Guyanese President Irfaan Ali has claimed a second five-year term in office, even as official final results from Monday’s general election are yet to be published.
Ali’s People’s Progressive Party (PPP) secured at least 242,000 votes in the poll, claiming majorities in eight of the 10 districts in the South American country, according to Reuters news agency.
We Invest in Nationhood (WIN), a new political party founded just three months ago, came in second with around 109,000 votes.
Ali, 45, campaigned on a pledge to use the country’s vast oil reserves, discovered in 2019, to improve infrastructure and reduce poverty, while navigating territorial tensions with neighbour Venezuela.
It is not yet clear how many seats each party will have in the 65-member parliament, but the current vice-president, Bharrat Jagdeo, told local media that the PPP would have a “bigger majority” than at the last election in 2020.

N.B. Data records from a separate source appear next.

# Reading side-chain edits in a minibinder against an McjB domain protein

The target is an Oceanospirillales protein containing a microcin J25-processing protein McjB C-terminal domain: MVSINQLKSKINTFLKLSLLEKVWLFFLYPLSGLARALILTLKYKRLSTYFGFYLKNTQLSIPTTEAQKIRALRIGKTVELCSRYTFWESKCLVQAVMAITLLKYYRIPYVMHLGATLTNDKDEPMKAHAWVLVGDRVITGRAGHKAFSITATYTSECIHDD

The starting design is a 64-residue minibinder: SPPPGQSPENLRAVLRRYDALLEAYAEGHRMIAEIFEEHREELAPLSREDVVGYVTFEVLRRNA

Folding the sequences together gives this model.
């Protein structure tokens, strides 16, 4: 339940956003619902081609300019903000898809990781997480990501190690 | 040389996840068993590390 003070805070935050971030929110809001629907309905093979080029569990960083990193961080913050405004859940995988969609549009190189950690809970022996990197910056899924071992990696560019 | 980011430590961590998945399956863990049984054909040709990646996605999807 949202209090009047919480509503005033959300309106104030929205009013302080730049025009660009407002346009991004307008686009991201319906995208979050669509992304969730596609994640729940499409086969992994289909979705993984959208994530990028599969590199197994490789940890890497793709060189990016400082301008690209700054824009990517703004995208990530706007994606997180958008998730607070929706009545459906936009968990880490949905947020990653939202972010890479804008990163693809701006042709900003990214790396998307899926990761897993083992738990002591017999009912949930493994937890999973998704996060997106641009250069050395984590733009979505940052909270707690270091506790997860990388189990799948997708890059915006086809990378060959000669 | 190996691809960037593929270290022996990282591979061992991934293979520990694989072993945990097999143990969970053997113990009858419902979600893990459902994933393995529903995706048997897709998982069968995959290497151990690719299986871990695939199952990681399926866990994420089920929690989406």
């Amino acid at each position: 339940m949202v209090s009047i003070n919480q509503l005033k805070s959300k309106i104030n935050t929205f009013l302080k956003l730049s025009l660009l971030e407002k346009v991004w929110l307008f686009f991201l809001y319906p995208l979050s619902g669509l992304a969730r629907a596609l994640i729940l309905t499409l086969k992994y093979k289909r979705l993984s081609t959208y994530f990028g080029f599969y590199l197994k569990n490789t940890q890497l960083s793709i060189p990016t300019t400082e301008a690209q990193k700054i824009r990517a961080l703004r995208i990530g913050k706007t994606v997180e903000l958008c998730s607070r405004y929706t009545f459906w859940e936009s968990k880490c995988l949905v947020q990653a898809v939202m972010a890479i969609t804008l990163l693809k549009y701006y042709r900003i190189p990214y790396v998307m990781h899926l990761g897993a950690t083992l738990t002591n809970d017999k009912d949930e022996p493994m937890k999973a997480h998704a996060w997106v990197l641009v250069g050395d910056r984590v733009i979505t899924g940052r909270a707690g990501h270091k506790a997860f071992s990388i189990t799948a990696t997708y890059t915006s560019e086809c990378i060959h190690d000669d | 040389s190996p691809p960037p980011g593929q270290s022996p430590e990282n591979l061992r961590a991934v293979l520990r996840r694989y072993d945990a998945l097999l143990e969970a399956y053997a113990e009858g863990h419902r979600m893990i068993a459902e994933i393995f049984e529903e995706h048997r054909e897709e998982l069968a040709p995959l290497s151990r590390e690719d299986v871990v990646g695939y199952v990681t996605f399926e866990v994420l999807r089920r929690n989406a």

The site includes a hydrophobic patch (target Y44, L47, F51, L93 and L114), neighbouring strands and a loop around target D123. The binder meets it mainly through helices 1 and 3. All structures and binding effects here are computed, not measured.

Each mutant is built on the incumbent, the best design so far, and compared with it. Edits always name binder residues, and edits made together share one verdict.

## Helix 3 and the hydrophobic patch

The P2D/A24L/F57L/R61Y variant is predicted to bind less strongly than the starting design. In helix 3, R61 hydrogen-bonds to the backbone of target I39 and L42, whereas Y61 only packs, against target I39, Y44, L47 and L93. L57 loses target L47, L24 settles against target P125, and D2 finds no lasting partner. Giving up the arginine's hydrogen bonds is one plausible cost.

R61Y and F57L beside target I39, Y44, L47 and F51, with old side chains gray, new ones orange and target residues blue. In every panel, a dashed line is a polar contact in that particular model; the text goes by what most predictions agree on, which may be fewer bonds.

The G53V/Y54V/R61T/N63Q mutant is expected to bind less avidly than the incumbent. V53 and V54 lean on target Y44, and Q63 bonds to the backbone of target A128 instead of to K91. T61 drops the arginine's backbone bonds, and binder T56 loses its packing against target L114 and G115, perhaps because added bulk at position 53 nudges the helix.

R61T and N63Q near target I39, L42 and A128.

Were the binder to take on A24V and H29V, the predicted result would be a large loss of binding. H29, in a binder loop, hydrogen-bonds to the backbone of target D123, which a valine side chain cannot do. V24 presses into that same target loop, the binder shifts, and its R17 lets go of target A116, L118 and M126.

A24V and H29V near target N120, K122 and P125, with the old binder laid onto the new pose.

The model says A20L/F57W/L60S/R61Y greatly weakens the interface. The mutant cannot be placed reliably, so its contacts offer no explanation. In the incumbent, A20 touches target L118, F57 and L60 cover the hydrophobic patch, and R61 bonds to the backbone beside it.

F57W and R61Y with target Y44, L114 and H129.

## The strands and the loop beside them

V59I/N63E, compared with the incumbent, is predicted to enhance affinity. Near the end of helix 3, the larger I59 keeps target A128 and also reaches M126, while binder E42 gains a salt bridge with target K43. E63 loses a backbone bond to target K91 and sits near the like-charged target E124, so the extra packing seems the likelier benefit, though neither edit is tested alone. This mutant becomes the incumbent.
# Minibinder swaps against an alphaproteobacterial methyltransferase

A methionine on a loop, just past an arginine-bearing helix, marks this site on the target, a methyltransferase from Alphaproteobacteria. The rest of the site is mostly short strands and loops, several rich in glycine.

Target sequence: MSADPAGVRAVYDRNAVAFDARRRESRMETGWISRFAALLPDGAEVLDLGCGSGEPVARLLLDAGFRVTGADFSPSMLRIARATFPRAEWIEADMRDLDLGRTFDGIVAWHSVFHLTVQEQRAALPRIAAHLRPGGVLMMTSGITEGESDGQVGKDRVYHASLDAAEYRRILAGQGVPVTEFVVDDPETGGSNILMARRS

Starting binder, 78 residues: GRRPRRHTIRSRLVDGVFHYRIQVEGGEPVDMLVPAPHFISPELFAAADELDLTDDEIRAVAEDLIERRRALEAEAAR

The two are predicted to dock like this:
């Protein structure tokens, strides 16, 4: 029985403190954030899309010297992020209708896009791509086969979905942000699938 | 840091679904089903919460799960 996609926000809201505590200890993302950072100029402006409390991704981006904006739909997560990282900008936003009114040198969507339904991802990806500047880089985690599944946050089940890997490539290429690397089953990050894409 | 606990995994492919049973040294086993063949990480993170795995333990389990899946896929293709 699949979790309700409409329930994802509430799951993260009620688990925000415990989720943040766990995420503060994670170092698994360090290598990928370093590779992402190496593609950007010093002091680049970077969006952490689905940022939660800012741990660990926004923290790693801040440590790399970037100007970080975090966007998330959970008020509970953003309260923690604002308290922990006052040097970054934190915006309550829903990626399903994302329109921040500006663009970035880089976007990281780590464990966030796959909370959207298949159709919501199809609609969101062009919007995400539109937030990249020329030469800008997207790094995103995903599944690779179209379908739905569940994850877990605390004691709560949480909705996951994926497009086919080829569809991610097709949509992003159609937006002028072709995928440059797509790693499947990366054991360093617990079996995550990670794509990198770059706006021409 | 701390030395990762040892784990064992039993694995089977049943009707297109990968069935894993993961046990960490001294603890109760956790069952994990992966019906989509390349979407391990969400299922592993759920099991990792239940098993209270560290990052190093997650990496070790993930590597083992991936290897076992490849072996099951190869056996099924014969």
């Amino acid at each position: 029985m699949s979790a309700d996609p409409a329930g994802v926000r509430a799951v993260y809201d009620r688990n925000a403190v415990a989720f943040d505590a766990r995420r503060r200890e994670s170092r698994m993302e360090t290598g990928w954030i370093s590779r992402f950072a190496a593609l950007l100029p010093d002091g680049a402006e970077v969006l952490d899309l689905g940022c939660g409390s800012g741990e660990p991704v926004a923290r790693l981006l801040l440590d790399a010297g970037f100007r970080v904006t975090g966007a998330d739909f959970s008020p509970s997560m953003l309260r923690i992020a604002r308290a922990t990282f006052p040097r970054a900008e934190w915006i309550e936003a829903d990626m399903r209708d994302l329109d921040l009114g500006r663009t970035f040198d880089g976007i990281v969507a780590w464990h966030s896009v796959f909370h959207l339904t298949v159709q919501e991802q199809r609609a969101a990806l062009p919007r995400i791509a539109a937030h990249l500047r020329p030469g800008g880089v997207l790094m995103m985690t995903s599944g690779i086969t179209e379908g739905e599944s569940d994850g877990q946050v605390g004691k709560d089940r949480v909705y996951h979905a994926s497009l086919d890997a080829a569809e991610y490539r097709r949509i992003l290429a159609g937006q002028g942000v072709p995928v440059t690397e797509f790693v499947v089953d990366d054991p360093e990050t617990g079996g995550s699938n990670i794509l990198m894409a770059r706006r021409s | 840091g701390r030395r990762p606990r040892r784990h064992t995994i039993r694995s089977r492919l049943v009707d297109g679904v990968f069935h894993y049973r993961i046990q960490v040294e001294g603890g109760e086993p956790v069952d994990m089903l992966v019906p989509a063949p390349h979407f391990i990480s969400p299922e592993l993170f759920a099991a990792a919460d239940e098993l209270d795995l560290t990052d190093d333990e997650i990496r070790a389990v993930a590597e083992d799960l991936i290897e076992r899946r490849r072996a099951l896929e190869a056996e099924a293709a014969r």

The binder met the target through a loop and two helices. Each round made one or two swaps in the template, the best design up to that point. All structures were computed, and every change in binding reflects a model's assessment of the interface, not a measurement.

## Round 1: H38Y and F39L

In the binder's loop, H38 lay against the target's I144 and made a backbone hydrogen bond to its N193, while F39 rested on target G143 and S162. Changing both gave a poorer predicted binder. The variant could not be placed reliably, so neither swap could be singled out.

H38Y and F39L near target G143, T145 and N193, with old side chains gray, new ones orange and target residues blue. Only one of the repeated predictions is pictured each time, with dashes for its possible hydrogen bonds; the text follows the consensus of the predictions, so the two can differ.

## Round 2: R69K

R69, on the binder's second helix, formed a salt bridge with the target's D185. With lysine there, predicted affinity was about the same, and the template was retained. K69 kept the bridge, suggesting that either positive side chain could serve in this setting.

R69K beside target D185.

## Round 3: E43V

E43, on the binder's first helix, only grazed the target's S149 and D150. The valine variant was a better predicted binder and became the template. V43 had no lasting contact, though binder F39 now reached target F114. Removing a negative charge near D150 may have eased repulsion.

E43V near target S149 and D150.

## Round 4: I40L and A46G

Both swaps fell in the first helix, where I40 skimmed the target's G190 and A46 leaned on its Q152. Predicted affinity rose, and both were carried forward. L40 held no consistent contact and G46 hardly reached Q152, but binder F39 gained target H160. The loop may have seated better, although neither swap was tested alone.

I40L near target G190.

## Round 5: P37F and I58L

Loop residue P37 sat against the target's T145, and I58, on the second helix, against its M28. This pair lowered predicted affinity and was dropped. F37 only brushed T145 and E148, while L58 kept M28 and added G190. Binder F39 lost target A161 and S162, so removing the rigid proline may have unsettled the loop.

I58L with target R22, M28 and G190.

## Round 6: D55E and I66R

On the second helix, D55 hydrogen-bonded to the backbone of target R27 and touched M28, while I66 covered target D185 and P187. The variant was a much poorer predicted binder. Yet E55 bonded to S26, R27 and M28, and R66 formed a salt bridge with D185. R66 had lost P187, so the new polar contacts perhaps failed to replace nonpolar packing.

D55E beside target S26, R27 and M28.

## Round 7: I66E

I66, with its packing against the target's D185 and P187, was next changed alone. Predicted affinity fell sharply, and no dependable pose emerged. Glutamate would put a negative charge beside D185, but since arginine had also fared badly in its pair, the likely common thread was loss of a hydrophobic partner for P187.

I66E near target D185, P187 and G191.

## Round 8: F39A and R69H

Despite a lower turnout than at the last election, the PPP appeared to have increased its vote share – while the long-term opposition A Partnership for National Unity trailed in third.
Much of this election centred on how parties would manage revenues from massive oil reserves discovered by the oil giant ExxonMobil in 2019.
Since 2019, the company says it has found billions of barrels’ worth of oil in Guyanese waters and territory – causing the state budget to quadruple.
With a population of around 800,000, Guyana now has one of the highest levels of proven crude oil reserves per capita in the world – and is one of the region’s fastest-growing economies.
But opposition parties say there is unfair distribution of oil earnings to groups connected to the PPP, accusations the ruling party denies.
Businessman Azruddin Mohamed, leader of the WIN party, alleged voting irregularities in Monday’s election, even as he celebrated the party having “shaken the pillars of Guyana’s political establishment”.
Observers from the Organization of American States were deployed to Guyana for the election and have not yet reported any instances of electoral fraud.
The election came the day after Guyanese police said that a boat carrying election officials and ballot boxes was “shot at from the Venezuelan shore” – in the contested Essequibo region.
Venezuela denied being behind the incident – which came as the two countries are locked in a dispute over competing claims to the oil-rich region.